> _Your assignment_: Filter the entries for the word "which". Copy each line that has it.

--- The data ---

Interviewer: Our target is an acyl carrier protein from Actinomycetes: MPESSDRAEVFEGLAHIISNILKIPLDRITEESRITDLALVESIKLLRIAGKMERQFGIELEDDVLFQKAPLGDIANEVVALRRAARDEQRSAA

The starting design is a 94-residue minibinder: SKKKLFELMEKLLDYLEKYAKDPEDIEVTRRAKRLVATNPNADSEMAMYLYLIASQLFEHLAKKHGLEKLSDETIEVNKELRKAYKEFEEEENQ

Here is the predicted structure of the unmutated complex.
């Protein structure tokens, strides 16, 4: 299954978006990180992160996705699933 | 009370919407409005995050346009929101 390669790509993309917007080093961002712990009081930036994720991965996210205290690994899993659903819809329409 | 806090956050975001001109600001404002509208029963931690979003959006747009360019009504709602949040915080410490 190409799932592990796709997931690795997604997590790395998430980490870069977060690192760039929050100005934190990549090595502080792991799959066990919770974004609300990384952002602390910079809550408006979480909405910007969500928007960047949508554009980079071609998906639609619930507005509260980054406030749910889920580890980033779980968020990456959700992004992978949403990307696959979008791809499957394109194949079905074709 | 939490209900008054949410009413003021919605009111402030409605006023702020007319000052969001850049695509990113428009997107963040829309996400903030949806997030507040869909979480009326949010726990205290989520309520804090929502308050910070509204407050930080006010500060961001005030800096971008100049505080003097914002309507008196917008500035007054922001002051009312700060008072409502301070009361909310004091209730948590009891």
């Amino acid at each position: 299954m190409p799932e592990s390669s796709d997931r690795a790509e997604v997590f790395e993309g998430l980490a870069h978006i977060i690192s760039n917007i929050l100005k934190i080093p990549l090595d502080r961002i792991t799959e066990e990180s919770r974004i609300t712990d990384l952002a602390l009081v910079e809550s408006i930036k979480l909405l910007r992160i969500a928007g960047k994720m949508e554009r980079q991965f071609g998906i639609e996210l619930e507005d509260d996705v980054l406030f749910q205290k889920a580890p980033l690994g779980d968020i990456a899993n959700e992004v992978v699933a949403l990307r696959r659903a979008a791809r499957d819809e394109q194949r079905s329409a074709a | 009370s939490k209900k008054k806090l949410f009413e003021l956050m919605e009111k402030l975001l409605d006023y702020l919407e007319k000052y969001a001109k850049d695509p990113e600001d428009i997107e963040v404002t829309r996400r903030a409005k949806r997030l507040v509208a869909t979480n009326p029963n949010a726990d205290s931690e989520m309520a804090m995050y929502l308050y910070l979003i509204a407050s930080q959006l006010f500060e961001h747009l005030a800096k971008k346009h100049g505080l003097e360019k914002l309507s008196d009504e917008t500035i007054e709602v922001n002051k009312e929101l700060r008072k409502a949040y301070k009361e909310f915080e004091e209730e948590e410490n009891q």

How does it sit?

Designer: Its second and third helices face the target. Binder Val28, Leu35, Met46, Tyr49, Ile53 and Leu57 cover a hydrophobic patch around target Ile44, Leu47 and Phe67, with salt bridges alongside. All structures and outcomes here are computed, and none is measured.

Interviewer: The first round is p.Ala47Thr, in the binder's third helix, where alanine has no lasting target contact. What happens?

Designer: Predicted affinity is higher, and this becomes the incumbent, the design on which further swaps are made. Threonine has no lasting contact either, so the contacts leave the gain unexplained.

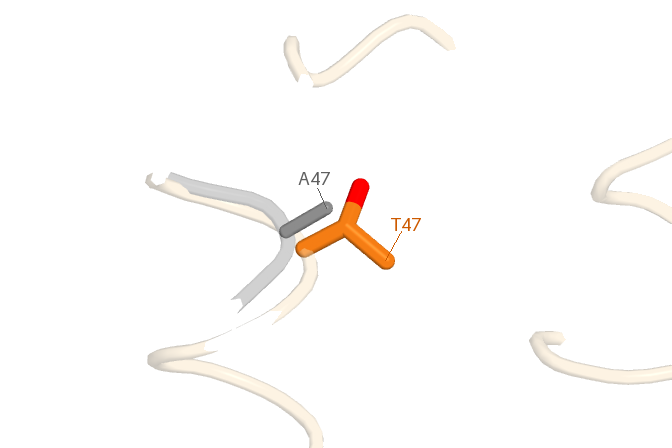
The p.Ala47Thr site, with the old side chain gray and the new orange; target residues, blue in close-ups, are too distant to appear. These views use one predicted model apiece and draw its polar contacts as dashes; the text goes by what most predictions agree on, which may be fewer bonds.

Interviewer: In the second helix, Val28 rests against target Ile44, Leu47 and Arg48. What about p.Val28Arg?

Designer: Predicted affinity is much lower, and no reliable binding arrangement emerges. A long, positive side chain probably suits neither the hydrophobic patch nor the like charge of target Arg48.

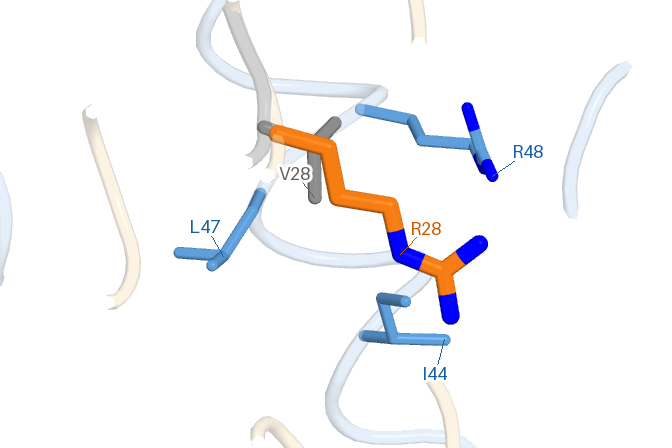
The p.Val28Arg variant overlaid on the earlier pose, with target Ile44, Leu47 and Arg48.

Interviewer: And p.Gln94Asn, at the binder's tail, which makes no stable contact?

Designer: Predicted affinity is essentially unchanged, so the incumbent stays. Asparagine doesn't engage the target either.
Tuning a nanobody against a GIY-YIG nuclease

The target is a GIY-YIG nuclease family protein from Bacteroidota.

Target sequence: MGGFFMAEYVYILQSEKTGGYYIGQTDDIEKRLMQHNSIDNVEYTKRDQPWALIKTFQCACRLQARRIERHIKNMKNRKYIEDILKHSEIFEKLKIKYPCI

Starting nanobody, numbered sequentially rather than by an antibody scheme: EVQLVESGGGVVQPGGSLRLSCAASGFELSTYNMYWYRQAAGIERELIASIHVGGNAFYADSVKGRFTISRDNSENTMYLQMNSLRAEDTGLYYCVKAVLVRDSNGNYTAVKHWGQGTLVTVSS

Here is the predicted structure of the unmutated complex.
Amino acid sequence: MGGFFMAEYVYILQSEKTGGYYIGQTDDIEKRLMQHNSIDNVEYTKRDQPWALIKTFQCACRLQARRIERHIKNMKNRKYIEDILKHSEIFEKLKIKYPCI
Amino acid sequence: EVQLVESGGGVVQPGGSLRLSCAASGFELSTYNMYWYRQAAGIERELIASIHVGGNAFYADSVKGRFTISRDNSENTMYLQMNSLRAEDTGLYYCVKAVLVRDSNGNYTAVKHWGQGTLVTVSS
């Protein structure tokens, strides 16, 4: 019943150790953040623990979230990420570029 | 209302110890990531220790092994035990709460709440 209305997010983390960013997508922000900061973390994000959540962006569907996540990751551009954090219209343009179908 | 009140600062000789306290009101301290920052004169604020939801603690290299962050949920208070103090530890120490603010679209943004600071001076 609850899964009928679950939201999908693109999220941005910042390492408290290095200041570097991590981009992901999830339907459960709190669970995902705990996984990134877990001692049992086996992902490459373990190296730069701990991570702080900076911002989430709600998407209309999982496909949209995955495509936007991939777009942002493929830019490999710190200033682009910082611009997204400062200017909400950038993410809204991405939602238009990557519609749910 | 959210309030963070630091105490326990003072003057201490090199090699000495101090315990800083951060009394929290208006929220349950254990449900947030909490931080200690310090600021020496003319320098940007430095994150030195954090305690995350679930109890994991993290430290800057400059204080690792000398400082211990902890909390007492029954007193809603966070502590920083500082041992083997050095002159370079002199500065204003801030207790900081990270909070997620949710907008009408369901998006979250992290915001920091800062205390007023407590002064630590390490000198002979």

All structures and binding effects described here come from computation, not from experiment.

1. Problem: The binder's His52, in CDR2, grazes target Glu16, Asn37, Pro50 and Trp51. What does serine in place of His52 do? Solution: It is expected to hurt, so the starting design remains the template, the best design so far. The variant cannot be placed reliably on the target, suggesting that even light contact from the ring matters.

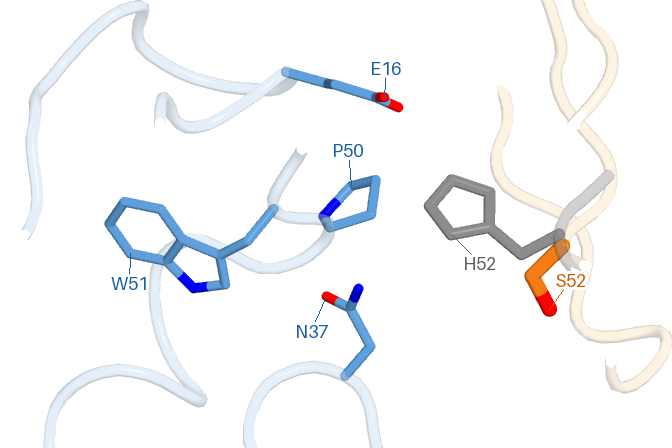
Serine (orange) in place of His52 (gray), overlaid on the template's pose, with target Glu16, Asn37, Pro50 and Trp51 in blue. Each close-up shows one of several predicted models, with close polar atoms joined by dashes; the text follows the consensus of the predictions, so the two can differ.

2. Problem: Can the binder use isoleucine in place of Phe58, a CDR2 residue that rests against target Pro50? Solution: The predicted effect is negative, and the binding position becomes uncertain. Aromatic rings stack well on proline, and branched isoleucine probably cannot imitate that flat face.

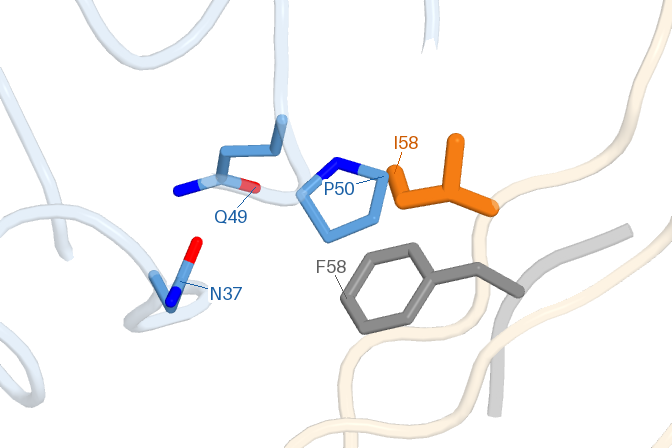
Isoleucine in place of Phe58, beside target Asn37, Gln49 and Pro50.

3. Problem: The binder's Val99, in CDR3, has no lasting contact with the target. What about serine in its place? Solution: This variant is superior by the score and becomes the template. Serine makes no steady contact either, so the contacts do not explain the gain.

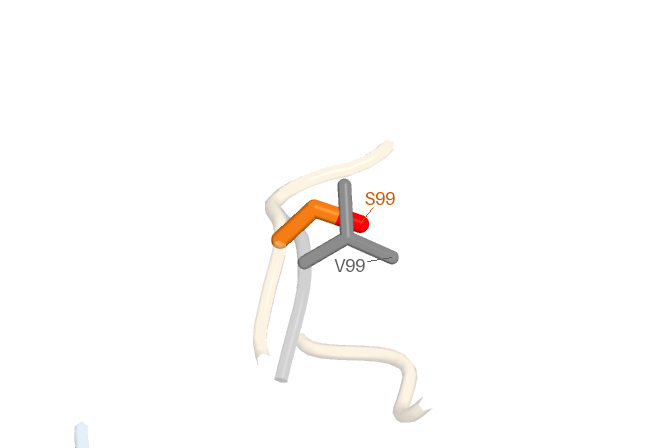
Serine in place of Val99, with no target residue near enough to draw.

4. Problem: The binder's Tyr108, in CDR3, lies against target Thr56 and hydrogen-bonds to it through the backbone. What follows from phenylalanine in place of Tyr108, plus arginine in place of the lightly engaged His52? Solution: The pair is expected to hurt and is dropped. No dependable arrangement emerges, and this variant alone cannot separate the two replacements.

---
--- The data ---

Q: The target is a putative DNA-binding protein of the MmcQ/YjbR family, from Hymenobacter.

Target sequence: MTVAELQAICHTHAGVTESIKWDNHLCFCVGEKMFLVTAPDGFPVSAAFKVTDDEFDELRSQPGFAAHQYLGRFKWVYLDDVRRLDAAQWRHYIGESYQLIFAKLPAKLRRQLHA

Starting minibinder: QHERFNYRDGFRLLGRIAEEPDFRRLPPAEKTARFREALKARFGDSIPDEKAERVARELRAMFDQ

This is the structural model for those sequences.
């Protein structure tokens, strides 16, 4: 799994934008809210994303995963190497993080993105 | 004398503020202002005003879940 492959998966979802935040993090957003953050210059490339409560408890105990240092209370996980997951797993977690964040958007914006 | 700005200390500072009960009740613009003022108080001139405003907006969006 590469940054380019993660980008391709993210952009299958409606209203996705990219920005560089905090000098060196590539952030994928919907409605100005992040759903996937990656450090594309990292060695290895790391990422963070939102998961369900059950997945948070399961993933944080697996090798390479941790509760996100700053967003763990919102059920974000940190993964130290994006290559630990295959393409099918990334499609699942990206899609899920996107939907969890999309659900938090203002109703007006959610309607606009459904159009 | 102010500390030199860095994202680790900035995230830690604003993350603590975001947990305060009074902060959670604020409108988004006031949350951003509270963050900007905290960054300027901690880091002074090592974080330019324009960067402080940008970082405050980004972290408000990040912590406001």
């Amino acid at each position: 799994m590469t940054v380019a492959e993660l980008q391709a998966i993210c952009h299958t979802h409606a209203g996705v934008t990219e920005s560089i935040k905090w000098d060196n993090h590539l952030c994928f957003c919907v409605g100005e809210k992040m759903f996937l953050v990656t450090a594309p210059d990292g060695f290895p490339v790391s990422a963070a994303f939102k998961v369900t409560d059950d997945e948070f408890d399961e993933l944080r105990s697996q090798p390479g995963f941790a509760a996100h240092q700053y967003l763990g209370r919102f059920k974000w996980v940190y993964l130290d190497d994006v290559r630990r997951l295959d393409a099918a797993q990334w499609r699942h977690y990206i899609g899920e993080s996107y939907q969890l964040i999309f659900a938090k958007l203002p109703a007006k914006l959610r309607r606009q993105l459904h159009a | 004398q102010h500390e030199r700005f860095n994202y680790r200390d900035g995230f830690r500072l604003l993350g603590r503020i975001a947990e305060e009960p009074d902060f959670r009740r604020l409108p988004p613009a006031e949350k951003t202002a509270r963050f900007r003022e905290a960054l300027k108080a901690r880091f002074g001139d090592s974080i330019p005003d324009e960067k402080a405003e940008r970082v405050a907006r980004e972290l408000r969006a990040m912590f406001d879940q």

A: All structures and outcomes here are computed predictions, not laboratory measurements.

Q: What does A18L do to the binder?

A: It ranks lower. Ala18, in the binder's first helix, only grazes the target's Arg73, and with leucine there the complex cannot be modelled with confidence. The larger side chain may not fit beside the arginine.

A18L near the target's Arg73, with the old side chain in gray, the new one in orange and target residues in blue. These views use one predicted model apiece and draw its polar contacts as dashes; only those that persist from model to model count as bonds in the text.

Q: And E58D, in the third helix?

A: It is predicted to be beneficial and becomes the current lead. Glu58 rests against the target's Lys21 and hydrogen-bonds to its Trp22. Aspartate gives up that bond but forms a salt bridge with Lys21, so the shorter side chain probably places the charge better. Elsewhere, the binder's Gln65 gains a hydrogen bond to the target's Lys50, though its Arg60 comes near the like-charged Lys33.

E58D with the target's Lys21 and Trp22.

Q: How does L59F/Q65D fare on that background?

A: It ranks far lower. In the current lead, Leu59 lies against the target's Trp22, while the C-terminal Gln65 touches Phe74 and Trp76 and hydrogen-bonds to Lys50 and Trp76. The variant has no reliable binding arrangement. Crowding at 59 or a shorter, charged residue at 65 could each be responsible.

---
--- The data ---

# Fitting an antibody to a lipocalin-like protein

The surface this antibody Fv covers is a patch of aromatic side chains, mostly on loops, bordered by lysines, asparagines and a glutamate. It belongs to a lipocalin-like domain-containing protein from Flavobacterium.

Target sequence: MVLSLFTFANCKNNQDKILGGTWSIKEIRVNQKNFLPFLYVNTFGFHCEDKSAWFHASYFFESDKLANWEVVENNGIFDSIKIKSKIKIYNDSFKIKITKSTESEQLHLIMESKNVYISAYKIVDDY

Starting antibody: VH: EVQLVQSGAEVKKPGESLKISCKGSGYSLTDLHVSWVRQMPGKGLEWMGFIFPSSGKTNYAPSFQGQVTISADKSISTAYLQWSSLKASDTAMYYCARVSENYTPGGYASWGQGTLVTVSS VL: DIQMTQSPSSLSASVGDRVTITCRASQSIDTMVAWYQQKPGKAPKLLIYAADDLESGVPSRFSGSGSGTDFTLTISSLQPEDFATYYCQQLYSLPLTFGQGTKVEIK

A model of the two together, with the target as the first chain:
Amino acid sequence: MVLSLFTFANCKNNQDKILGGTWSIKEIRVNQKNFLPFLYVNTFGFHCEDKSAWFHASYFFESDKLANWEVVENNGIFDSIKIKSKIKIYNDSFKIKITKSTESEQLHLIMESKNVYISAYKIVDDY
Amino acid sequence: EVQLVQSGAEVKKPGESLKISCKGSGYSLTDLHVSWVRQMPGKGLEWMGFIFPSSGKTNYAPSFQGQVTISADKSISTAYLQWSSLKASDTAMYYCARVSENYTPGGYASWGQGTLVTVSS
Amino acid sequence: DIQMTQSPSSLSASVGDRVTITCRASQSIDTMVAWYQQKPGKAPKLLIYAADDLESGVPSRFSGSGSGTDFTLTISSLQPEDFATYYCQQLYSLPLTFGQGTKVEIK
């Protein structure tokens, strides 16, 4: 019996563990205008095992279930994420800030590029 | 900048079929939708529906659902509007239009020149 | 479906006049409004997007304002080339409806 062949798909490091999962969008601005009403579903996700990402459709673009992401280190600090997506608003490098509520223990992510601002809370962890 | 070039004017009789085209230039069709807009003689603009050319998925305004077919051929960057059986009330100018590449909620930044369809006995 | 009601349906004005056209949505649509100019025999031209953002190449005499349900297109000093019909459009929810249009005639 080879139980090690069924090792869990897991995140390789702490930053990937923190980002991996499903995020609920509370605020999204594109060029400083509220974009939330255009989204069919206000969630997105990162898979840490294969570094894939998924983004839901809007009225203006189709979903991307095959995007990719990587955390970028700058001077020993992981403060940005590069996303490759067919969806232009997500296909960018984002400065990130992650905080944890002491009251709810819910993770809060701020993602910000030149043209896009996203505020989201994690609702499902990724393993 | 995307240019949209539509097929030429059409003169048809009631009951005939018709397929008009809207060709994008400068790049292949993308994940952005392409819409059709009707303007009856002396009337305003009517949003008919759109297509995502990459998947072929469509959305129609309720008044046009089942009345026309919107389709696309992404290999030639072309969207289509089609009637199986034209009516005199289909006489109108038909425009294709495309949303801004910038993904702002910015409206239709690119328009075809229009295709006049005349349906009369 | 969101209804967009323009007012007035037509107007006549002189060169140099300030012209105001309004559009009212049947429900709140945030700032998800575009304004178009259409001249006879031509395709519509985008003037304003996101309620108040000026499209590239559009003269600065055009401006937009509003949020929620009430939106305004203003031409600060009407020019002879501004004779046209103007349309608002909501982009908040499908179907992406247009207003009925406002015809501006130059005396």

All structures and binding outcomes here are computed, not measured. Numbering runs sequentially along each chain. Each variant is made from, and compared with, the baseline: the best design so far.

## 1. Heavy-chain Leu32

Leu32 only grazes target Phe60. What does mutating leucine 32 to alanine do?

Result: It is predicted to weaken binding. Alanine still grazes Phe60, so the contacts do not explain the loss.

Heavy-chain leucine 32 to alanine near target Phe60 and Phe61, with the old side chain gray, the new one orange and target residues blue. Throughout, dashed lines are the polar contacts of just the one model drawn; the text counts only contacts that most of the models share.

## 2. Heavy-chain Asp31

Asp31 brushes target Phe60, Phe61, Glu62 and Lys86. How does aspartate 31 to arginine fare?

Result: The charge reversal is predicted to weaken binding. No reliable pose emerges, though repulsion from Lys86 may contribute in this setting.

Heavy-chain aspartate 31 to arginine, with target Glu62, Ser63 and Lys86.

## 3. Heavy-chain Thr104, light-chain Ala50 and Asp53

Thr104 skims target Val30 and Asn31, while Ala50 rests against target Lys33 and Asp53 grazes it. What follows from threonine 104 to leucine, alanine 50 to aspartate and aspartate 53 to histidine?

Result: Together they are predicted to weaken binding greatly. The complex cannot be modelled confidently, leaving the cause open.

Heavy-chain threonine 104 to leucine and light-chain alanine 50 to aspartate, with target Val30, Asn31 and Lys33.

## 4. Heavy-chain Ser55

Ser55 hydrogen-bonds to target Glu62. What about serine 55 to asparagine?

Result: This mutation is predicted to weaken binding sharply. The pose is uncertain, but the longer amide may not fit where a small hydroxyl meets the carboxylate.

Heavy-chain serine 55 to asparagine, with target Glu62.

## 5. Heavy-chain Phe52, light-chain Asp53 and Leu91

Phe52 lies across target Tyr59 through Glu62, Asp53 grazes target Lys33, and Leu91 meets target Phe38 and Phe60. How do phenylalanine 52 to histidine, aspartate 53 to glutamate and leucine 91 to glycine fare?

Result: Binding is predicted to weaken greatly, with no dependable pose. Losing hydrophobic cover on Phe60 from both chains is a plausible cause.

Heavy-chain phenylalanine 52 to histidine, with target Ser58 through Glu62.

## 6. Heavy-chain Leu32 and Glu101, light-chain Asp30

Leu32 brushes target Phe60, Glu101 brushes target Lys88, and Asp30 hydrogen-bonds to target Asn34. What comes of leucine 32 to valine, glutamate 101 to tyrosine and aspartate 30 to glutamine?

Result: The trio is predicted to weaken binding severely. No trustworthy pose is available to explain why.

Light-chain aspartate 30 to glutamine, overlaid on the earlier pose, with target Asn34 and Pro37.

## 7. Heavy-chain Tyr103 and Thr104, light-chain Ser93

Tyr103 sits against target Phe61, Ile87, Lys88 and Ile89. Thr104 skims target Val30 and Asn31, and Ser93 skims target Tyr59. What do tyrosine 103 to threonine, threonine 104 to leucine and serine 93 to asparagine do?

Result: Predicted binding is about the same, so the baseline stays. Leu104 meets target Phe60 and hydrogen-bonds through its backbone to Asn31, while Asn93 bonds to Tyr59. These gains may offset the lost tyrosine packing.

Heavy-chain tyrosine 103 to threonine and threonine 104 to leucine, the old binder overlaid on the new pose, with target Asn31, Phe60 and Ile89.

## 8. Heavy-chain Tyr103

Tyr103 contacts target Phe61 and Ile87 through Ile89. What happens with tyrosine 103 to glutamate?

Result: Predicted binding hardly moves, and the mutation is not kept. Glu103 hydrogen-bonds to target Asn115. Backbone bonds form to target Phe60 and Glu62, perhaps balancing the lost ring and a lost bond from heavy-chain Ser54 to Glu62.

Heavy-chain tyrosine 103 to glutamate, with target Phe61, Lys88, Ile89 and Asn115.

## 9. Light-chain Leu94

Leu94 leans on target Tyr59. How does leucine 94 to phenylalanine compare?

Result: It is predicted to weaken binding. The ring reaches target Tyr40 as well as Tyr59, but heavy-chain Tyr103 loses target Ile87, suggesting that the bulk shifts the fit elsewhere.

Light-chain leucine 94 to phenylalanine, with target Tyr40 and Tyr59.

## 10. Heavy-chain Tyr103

---

> _Task output_:
Designer: Predicted affinity is higher, and this becomes the incumbent, the design on which further swaps are made. Threonine has no lasting contact either, so the contacts leave the gain unexplained.
The p.Ala47Thr site, with the old side chain gray and the new orange; target residues, blue in close-ups, are too distant to appear. These views use one predicted model apiece and draw its polar contacts as dashes; the text goes by what most predictions agree on, which may be fewer bonds.
Interviewer: And p.Gln94Asn, at the binder's tail, which makes no stable contact?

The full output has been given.